Sunday, September 25, 2005

Trout Trout

We have trout.

Its a keeper.

I rolled a slab of raku clay, about three quarters of an inch thick. I used the canvas of the slab roller to pick up the slab, and transferred it to a plywood plank.

I put my trout template onto the slab, and carefully cut down to the board with a needle tool. I tried to keep the cut perpendicular to the board that the trout was on. I scavenged the scrap pieces, and rolled them out thinner to be used for rocket fins and for Julie to practice her scales on. I carried the trout into the house, on its plank, and put it on a tray in front of the couch while I watched the tail end of the Steelers game.

A slab of clay with square edges can chip and break easily, so I used one of my tools to bevel the edges of the trout. The tool has a wooden shaft, like a thick pencil, with an arrowhead shaped blade at one end, and a curved scraper that is bent in a crescent shape. I used the curved end on the trout. Since I'm right handed, I scraped the left edge of the trout towards me, and rotated the plank to make it all left edge until I have beveled the whole fish.

I carved some deep lines into the trout, using the same tool, to delineate the fins, add definition to the tail, and added a mouth and gill slit.
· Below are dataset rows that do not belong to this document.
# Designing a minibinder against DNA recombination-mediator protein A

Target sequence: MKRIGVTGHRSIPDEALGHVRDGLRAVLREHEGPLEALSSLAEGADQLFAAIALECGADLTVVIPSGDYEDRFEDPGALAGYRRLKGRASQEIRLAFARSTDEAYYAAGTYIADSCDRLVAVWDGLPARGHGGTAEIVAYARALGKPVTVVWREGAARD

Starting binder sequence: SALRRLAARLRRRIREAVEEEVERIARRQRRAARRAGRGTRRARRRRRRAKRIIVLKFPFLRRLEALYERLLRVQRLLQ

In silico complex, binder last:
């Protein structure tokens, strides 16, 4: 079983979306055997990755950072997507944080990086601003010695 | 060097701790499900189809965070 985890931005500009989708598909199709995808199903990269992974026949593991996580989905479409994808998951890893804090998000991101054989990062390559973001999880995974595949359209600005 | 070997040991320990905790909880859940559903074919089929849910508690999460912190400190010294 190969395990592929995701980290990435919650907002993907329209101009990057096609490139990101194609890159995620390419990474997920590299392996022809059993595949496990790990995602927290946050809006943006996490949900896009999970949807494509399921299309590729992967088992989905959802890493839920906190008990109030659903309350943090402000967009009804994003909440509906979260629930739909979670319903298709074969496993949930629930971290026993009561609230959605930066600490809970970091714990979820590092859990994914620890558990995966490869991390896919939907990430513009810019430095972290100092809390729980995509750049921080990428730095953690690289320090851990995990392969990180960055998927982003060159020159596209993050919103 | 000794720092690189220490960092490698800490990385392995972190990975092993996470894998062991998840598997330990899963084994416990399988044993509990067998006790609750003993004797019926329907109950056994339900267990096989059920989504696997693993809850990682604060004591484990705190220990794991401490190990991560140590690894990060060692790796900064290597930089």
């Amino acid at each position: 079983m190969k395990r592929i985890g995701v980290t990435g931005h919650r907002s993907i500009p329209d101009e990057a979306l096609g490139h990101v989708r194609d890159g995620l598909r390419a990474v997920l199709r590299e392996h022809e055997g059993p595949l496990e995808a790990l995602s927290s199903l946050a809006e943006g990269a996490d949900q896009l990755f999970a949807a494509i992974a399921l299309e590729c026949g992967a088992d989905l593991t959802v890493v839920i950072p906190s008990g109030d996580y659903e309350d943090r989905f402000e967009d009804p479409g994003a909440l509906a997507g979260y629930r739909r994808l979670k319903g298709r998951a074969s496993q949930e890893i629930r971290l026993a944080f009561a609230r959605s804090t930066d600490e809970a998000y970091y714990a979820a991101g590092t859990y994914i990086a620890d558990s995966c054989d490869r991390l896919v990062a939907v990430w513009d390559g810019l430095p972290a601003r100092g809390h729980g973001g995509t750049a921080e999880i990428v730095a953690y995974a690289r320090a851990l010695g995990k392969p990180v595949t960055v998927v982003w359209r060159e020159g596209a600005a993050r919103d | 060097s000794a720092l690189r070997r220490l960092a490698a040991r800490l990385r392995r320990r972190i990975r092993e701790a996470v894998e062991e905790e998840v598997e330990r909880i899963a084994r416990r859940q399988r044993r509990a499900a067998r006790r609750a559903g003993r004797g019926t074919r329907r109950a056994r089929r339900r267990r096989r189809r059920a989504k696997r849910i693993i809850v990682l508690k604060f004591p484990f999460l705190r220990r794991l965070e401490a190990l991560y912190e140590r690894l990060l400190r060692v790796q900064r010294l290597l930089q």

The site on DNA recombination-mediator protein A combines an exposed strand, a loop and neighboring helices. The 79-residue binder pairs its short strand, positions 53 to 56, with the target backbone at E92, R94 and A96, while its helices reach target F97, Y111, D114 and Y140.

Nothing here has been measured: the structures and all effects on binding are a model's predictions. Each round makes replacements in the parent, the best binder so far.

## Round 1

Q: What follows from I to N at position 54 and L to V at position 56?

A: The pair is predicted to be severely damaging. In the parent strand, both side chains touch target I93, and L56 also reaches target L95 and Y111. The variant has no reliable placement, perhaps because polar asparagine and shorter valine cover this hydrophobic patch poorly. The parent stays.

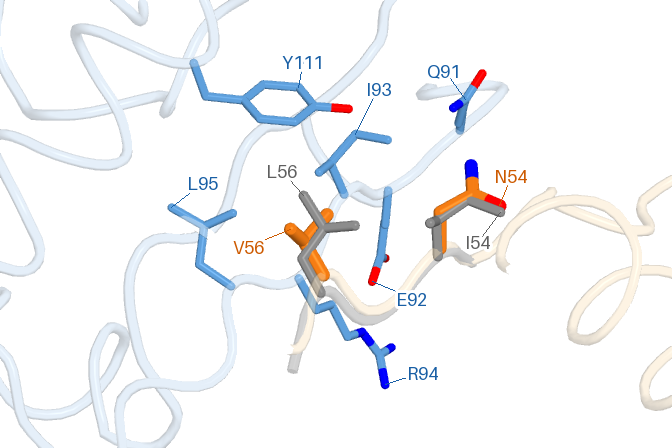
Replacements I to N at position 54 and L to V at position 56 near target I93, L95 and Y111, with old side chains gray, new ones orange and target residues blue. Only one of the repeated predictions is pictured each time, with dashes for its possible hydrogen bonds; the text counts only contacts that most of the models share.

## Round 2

It was all very trouty; very authentic. The mouth was made to curve up a bit, so the trout was a happy one. I then carved an 'X' in the place of an eye. Happy ex-trout. To emphasize the formerness, I took a piece of clay, and crafted a lolling tongue to stick out of the side of the mouth. Yup, a happy dead trout, no doubt about it. Expired, really, but in a happy way.

The happy dead trout is in the damp box, with a layer of plastic over it to slow the drying process. After a bisque firing, I'll raku fire it in the kiln that I haven't built yet. I may get an oak plank, stain and router it a bit to make something suitable for mounting the fish.